Saved entries →
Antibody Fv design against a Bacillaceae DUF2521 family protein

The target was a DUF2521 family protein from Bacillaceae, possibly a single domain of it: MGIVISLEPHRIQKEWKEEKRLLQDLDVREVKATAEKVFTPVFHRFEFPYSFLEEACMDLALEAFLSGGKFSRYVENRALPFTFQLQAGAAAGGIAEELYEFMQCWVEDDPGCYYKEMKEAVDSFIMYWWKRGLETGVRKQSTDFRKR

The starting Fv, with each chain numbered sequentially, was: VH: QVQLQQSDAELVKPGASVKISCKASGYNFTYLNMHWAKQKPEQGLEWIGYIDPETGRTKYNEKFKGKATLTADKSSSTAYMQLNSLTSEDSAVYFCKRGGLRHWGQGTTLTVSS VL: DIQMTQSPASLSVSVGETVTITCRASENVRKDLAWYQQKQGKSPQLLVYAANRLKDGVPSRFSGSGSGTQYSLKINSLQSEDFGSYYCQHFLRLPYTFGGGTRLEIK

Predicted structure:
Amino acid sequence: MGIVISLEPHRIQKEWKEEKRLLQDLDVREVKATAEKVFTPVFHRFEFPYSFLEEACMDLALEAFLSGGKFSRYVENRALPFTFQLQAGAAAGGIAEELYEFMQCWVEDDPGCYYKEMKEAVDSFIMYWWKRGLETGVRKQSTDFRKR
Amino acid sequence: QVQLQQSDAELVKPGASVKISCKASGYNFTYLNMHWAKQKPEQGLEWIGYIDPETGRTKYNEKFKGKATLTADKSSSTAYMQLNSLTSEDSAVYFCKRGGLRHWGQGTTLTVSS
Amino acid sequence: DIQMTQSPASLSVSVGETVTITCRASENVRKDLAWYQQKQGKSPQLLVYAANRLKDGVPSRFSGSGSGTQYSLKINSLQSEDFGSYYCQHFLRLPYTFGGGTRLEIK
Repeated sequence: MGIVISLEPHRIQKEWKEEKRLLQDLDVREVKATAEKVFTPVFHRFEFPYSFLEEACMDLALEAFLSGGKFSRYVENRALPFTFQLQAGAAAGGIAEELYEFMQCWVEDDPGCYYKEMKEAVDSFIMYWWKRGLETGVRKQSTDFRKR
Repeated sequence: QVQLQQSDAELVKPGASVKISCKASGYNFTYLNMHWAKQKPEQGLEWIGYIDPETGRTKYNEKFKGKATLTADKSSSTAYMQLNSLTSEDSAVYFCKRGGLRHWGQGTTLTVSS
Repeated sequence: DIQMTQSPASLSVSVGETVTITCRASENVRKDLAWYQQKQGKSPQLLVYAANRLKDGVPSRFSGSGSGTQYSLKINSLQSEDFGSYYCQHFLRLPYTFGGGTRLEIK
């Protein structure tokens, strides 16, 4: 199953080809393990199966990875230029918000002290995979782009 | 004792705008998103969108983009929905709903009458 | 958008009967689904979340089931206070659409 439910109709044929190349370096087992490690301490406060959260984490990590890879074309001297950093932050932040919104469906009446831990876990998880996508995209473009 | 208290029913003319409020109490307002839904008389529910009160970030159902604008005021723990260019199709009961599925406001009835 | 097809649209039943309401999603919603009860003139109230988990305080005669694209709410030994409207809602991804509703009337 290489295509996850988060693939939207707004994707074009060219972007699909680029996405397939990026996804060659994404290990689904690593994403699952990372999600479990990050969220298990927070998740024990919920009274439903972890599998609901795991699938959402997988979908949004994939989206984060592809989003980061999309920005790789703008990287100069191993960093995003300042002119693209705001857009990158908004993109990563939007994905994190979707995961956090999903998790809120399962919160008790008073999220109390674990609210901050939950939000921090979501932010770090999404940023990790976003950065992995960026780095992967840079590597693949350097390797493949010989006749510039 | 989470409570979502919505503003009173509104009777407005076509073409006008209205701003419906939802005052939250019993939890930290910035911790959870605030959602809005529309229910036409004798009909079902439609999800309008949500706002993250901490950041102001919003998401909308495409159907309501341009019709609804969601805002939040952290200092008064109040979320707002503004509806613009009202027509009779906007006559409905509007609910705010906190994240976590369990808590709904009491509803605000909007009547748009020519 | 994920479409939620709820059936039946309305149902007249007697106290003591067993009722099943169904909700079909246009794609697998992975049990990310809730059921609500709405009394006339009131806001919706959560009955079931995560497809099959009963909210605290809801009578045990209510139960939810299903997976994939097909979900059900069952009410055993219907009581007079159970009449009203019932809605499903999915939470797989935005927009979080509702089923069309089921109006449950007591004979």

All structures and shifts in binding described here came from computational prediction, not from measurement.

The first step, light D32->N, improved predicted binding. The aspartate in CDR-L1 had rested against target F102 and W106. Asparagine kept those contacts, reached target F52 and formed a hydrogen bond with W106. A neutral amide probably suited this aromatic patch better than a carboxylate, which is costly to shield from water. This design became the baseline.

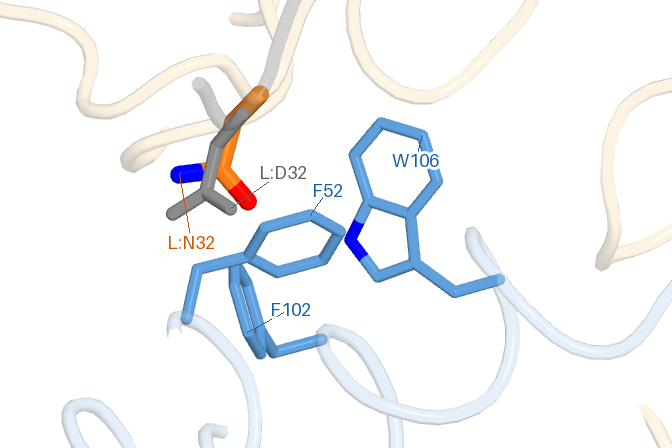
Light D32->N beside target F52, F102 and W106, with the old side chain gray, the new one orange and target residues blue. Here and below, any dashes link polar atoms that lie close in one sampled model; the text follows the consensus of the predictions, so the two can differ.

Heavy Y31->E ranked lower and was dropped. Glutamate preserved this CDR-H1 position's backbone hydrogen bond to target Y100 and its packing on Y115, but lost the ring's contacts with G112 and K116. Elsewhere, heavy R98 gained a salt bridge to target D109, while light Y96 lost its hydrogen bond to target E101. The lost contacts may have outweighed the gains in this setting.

Your task → Copy out each line carrying the string "Amino" from the data.

Solution to this task →
Amino acid sequence: MGIVISLEPHRIQKEWKEEKRLLQDLDVREVKATAEKVFTPVFHRFEFPYSFLEEACMDLALEAFLSGGKFSRYVENRALPFTFQLQAGAAAGGIAEELYEFMQCWVEDDPGCYYKEMKEAVDSFIMYWWKRGLETGVRKQSTDFRKR
Amino acid sequence: QVQLQQSDAELVKPGASVKISCKASGYNFTYLNMHWAKQKPEQGLEWIGYIDPETGRTKYNEKFKGKATLTADKSSSTAYMQLNSLTSEDSAVYFCKRGGLRHWGQGTTLTVSS
Amino acid sequence: DIQMTQSPASLSVSVGETVTITCRASENVRKDLAWYQQKQGKSPQLLVYAANRLKDGVPSRFSGSGSGTQYSLKINSLQSEDFGSYYCQHFLRLPYTFGGGTRLEIK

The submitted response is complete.